在國喪的這三天中,路南屏可沒有閑著,一方麵她讓暗線去聽雪樓去打探消息,另一方麵她自己準備夜闖皇宮,找出皇後下手的證據來。
而且還有一件路南屏在意的事情,錦南國國主雖然已經死了,但是客如雲的掌櫃卻並沒有換人,這隻能說明有兩種可能,第一,這密探是已經退出組織,現在的身份真的是一名掌櫃的,第二,這密探的組織已經換了主人,隻是這主人是龍央還是龍莽讓路南屏心中不確定而已。
客如雲客棧中,路南屏剛剛換上了利落的勁裝,一道人影就如鬼魅般單膝跪在她跟前。
“小姐!”
“六澤!”路南屏的驚喜顯而易見,六澤被她派去聽雪樓也有好些時日了,許久未歸,讓她多少有些擔憂,雖然六澤的功夫不錯,但是天外有人,何況這聽雪樓說不定還有機關密道,一個六澤不知道能不能安然闖關,如今見到六澤,路南屏多少放心下來。
路南屏將六澤一直歸為了自己的家人一類,他的衷心赤膽,路南屏是看在眼裏,記在心上。
路南屏眼中的驚喜讓六澤心頭一暖,看向路南屏的目光加深了幾分。
“六澤,太好了,聽雪樓的底探的怎麼樣了?”
“屬下查到聽雪樓果然有內幕,雖然表麵上是個青樓,但是那其中十有八九的女子都是密探,她們來往於各種富商貴胄之間,探聽各國的情報,是一個很大的情報網,而且,聽雪樓地下有一個巨大的地下密室,那裏應該是聽雪樓真正的功能所在。”
路南屏滿意的點頭,果然這個聽雪樓中內有乾坤。
“那麼你有沒有探查出那裏麵的人是如何管理聽雪樓的?”
見到路南屏問這個問題,六澤向來冷靜的俊臉上竟然顯出一絲紅暈來,卻依然畢恭畢敬的回答道:“屬下已經拿到聽雪樓的號令牌!”
路南屏看著六澤那明顯羞怯的臉色好奇,到底是什麼樣的東西能夠讓這個冷麵侍衛變得如此的害羞?
“拿出來看看!”
在路南屏的命令下,六澤從自己的懷中掏出一個小包裹來,恭敬的遞給路南屏,俊臉也是一片通紅,他長這麼大都沒有做過如此丟臉的事情。
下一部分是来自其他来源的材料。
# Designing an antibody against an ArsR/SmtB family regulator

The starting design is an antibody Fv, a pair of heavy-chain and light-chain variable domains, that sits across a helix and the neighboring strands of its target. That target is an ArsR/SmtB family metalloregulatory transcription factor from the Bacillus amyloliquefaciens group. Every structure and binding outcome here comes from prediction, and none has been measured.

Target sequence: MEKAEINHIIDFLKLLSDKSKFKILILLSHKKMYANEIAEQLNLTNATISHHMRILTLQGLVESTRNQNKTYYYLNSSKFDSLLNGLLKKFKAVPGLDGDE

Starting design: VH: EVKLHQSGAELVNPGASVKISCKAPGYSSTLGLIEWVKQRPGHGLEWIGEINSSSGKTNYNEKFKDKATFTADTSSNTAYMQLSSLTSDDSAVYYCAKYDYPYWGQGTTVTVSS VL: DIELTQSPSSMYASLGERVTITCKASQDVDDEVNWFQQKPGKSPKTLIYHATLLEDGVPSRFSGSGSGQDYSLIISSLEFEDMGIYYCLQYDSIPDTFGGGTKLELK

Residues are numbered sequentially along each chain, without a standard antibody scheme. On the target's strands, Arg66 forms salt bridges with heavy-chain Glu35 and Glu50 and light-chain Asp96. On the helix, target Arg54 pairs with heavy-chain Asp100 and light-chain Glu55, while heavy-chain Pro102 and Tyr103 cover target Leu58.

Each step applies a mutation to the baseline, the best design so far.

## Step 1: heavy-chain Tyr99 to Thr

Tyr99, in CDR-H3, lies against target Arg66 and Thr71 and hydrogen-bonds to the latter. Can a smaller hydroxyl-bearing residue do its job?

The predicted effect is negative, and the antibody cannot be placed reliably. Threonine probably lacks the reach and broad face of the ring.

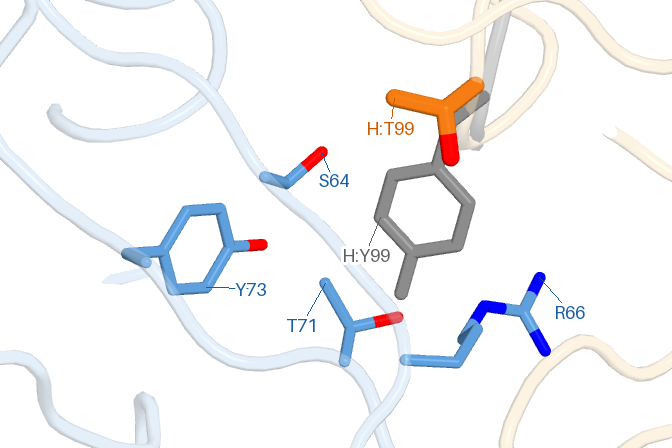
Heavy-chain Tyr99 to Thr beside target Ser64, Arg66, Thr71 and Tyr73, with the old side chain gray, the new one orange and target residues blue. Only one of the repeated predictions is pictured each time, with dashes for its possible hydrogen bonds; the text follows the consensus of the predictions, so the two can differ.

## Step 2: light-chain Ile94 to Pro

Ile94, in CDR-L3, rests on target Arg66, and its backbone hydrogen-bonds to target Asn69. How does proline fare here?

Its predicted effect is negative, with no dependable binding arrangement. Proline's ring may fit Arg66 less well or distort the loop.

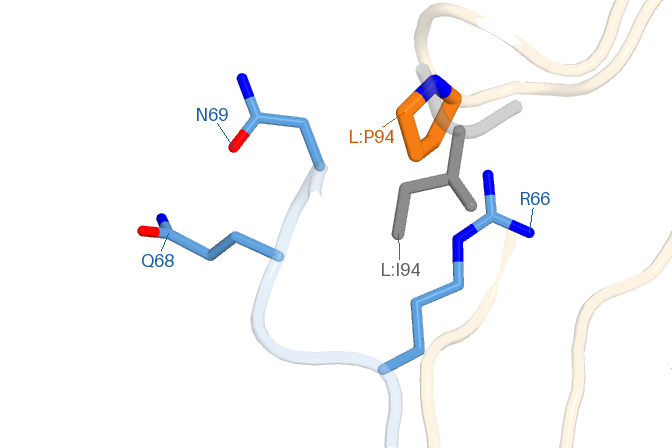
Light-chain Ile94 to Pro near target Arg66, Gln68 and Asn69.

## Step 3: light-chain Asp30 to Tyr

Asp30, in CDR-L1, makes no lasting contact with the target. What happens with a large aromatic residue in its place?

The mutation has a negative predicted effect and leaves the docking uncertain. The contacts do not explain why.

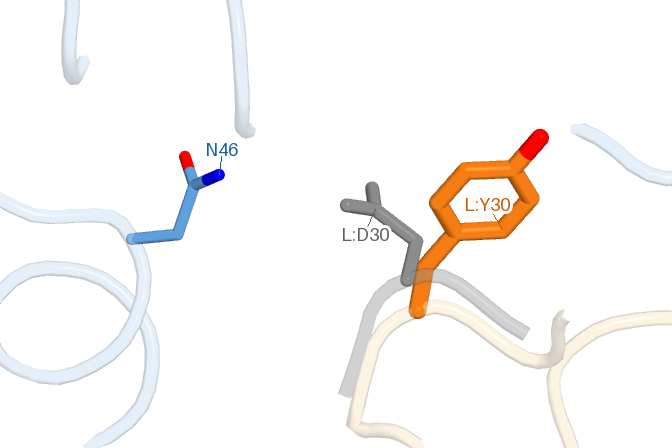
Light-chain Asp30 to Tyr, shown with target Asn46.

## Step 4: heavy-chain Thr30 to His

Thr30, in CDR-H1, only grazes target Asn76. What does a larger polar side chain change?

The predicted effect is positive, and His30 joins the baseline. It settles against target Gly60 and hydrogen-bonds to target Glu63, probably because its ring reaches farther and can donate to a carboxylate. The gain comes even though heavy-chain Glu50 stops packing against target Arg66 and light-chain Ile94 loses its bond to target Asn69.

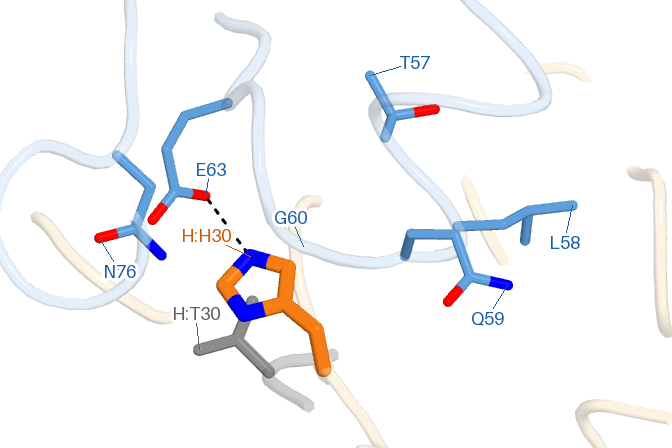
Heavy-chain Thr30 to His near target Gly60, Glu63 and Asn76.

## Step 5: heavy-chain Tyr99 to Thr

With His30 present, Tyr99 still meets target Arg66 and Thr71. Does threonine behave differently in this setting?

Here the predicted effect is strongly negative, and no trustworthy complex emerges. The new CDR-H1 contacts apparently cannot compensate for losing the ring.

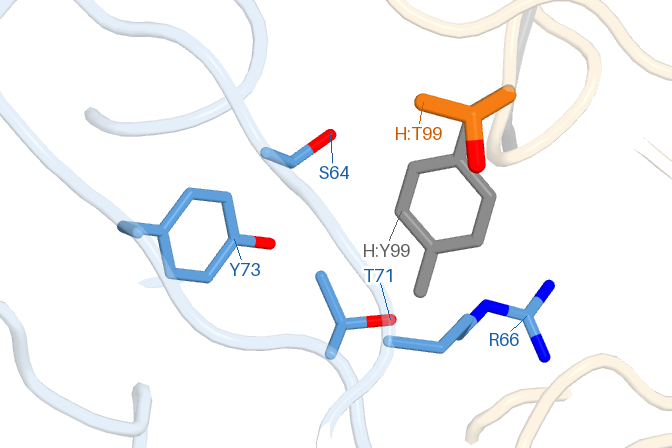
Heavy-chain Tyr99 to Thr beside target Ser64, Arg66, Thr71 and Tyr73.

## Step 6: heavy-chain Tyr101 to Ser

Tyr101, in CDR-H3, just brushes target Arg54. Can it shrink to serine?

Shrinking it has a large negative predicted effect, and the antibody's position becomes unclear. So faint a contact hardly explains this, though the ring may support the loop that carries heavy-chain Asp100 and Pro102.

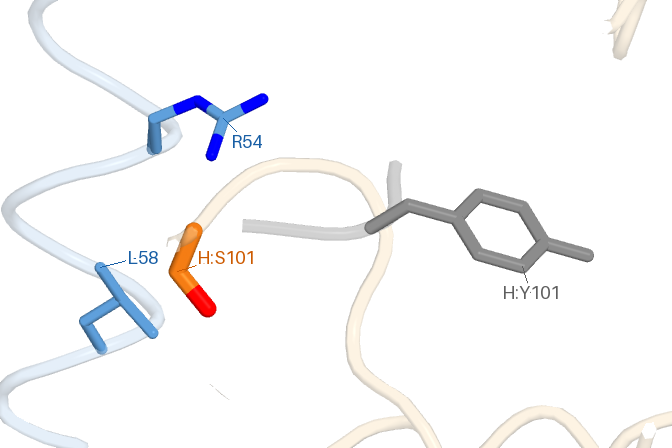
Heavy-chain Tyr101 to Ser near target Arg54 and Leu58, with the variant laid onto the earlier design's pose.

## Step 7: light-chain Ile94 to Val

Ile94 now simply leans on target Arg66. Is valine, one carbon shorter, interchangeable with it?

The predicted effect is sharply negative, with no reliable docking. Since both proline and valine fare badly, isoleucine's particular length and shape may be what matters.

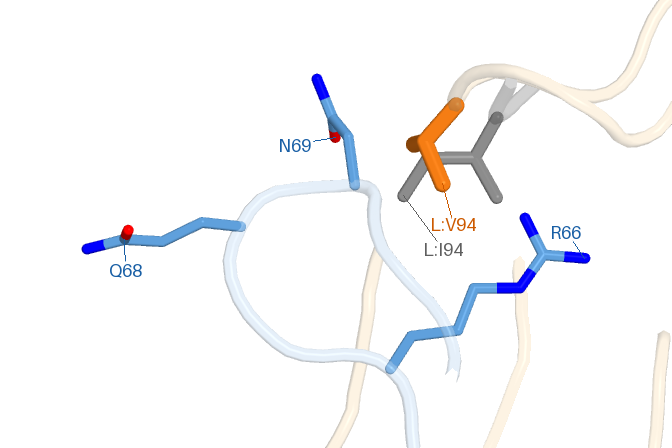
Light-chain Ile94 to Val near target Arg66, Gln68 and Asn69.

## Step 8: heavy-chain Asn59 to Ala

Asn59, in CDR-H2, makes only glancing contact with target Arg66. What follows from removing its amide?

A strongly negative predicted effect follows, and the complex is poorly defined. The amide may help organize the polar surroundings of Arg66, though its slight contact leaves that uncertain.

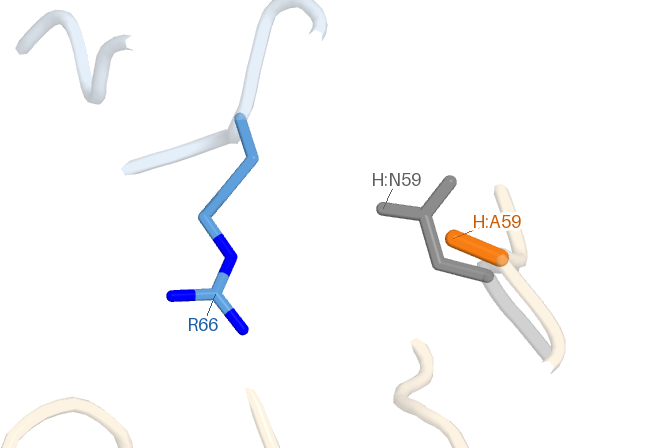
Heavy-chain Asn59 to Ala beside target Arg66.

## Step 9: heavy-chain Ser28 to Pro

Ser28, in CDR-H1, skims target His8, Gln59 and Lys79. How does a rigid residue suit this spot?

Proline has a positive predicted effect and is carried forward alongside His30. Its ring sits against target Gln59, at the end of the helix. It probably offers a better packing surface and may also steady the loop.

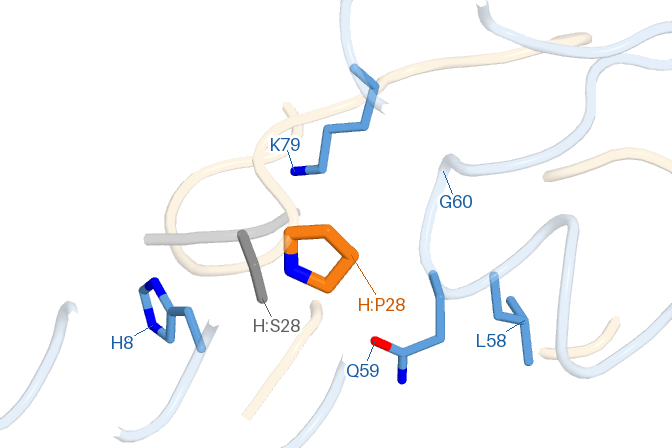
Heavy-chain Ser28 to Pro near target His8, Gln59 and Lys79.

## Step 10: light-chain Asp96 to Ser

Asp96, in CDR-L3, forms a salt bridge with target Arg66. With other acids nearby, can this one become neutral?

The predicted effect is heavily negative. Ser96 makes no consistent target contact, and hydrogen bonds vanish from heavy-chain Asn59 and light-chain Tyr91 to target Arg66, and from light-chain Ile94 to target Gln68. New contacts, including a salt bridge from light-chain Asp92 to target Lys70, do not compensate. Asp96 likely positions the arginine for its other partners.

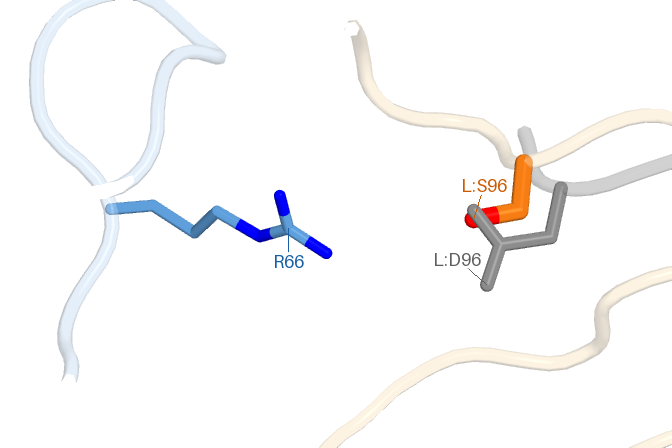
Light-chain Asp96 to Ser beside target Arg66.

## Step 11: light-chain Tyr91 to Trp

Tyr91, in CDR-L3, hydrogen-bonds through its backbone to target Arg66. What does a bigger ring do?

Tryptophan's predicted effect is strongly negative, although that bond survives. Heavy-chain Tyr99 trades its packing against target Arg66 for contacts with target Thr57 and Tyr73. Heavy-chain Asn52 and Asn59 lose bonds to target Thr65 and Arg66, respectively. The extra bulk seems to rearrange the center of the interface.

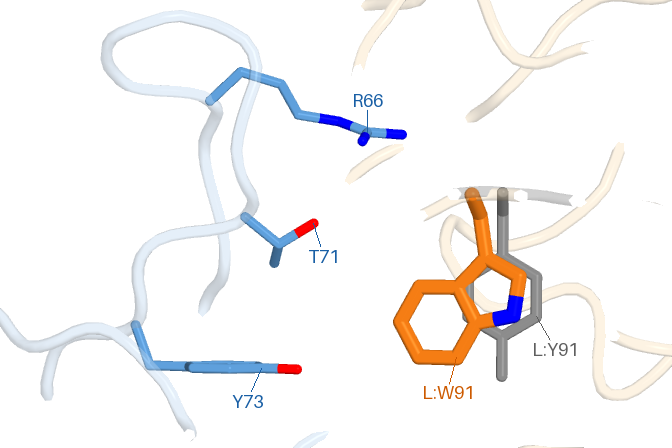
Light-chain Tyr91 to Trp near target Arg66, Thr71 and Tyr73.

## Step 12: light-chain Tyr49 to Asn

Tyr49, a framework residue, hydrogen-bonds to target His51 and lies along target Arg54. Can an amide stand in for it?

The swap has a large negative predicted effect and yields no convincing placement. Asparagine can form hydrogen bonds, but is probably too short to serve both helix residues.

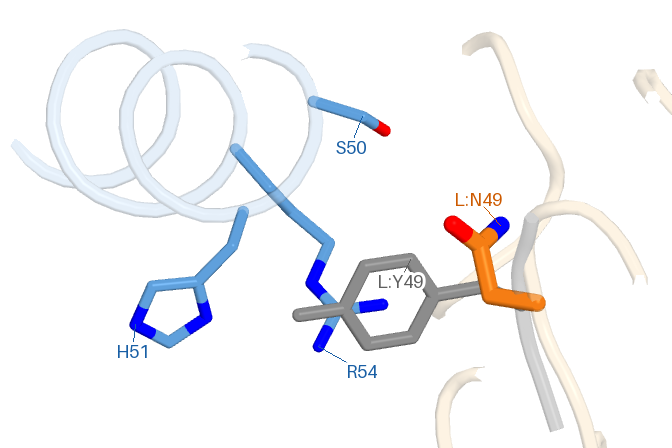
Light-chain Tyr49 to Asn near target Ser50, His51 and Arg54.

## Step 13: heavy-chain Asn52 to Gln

路南屏優雅的將那包裹打開一看,不由愣住,下意識的問道:“這是什麼?”
“號令牌!”
路南屏用手指捏著那包裹中的東西一角,將其提起來,有些不信道:“你確定?”
六澤此時也顧不上害羞,果斷的回答道:“確定!”
路南屏於是也不再多問了,她相信六澤是不會騙她的,而且她也相信六澤的能力,想到六澤為了拿到這個號令牌那種窘迫的模樣,路南屏不由撲哧一聲笑出聲來,“這個龍莽還真是,居然會拿這種東西當號令牌,想必這一件是雪月姬的吧?”
六澤沉默不語,但是那眼神已經做了回答,路南屏猜對了。
“那麼這號令牌應該如何用?”
“應該是穿在身上,到了聽雪樓將令牌給他們的人看就行了!”六澤回憶著自己看到的一幕。